Стуча котурнами, как инвалидными протезами, выходит Платон.

...Старлаб поднимает руки, потом опускает их в огромную движущуюся воду Канала. Снова поднимает и опускает.

Граждане Центра мира, разбросанные по своим кроватям и раскладушкам, потеют и шевелят губами. “Ум-па-па, ум-па-па”, звучат позывные третьей стражи, стражи красавцев. Между второй и третьей можно надолго всплыть, разгоняя вокруг себя скомканную воду, набрать полные легкие ночного тумана. И снова вниз.

Канал, как всегда, освещен. Прожектора лижут воду, прожигая до самого дна.
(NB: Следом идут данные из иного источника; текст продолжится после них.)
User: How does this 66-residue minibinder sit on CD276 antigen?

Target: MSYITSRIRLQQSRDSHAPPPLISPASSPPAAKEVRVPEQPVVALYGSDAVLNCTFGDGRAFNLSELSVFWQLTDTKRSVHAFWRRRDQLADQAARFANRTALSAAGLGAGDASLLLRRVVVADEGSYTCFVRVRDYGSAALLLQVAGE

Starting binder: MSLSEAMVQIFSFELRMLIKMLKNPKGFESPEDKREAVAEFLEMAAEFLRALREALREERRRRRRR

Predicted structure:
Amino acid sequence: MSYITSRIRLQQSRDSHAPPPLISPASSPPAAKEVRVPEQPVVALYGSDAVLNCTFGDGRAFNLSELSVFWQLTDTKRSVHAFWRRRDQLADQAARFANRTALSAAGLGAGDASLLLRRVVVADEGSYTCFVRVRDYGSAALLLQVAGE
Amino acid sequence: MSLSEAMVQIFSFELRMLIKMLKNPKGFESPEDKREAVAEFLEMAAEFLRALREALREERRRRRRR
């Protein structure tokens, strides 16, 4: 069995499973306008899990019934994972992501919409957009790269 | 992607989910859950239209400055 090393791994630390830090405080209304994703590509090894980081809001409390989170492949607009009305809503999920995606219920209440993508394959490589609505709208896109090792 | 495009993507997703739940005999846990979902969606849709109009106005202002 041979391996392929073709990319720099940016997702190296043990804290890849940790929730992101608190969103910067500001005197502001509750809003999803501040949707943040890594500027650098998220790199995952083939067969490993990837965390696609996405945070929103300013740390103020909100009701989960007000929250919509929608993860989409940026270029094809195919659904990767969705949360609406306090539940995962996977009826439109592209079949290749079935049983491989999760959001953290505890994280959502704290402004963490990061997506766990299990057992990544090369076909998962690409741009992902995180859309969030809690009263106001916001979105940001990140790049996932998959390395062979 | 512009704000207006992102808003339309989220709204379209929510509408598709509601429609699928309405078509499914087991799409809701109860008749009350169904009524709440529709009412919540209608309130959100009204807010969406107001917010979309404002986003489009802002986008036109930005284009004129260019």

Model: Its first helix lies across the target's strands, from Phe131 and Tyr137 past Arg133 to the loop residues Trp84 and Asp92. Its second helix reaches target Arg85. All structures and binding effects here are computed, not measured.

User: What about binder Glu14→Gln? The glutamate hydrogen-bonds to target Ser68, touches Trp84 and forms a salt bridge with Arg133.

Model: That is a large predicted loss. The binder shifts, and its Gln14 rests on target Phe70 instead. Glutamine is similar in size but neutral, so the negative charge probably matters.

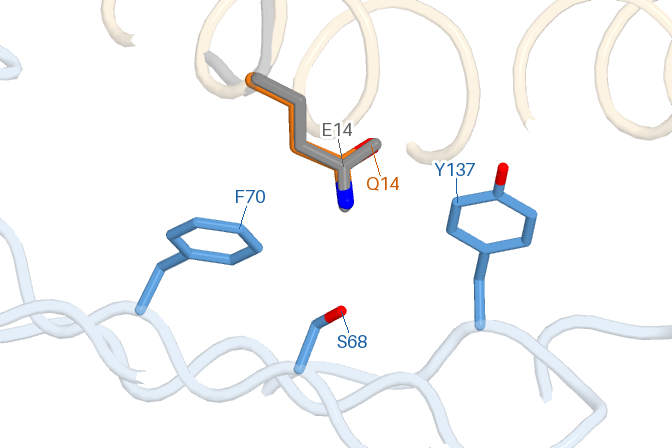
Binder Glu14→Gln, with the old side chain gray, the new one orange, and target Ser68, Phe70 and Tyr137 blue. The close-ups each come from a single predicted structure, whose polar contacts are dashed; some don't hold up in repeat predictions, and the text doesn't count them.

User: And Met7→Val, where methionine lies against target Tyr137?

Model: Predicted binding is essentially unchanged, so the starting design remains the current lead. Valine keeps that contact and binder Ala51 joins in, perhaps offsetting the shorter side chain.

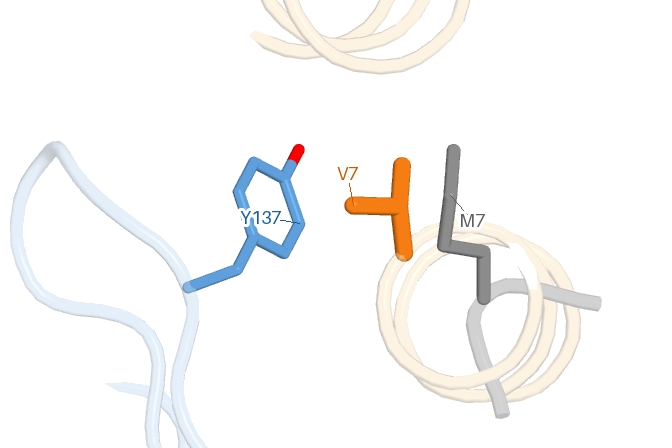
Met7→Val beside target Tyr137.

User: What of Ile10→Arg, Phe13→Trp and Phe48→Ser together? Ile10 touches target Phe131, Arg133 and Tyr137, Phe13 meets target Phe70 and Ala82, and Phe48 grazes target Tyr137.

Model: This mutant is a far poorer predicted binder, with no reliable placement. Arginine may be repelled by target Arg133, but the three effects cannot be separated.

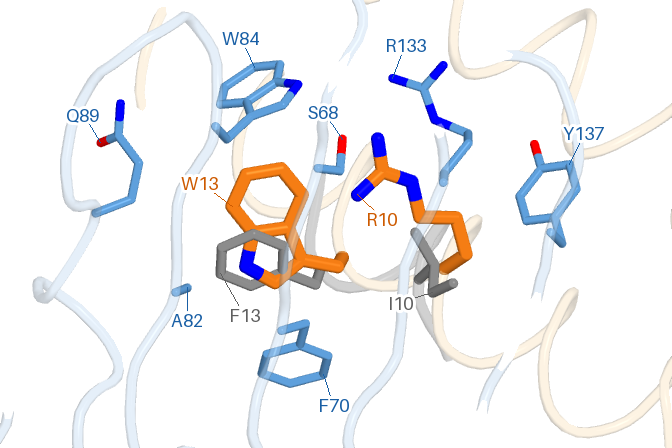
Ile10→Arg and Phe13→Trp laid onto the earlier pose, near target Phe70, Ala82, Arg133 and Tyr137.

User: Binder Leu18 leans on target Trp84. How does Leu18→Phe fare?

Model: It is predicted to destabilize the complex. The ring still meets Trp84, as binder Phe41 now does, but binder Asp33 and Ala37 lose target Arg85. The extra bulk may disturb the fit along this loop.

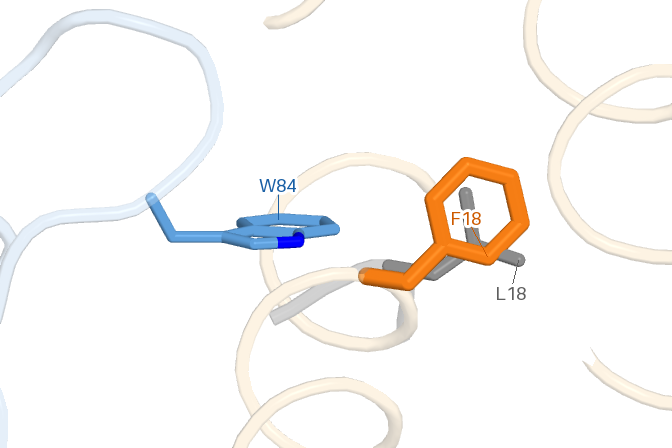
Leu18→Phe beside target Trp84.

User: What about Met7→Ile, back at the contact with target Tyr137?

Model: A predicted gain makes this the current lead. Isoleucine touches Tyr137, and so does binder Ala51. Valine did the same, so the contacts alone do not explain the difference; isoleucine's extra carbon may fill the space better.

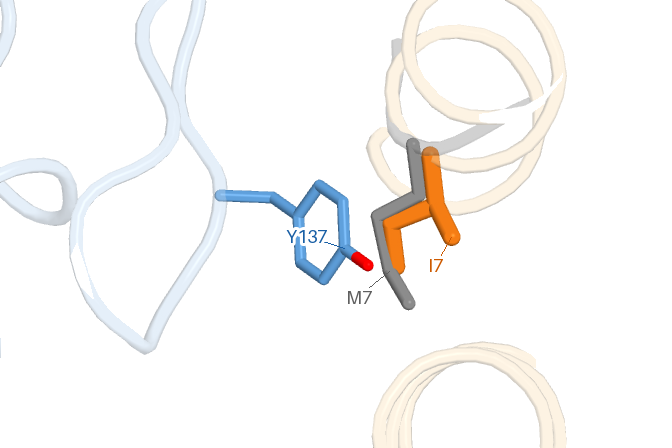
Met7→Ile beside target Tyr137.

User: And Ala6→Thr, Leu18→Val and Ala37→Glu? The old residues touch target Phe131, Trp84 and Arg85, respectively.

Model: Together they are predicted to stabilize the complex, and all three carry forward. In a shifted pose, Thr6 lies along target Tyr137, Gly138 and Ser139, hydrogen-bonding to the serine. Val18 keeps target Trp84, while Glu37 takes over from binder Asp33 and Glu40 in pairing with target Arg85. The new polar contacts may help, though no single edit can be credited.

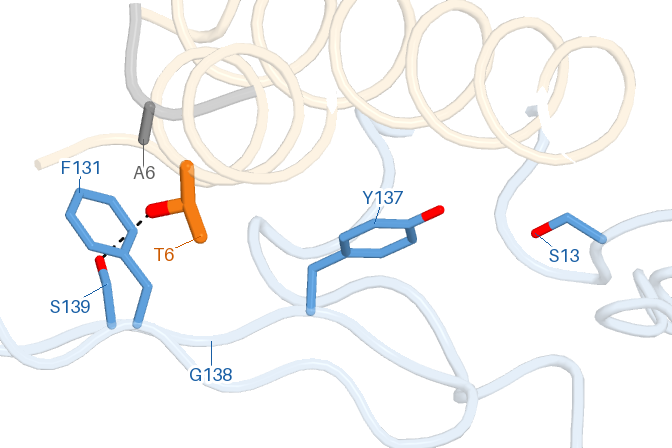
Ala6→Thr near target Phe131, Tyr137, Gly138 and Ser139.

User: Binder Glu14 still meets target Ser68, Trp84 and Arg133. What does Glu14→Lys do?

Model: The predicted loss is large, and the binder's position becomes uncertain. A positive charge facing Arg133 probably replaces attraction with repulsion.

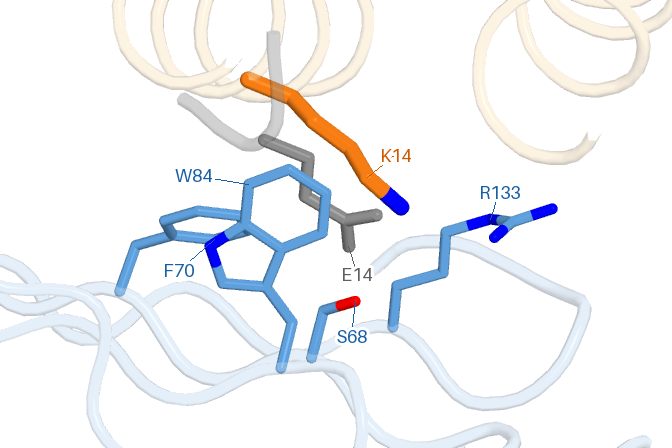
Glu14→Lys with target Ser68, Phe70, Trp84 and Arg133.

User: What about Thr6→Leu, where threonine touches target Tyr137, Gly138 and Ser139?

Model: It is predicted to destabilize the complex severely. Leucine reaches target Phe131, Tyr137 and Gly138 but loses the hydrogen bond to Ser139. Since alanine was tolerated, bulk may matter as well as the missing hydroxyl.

Это — световая кулиса, чтобы не видеть стражу красавцев. Все, что можно

различить — фигуру Платона, пересекающую Канал своею бронзовой тенью. Платон навис над светящимся каналом, одной рукой опираясь на колонну, другой указывая в пустоту. Из пустоты на руку иногда опускаются птицы. Помолчав, улетают.

Надышавшись, Старлаб поднимает руки и опускает их. Тень Платона проскальзывает по телу и, скатившись с мокрых пяток, остается позади. Старлаб выбрасывает вперед ладони и погружается. Воды Канала сходятся над ним бесшумно застегнутой молнией.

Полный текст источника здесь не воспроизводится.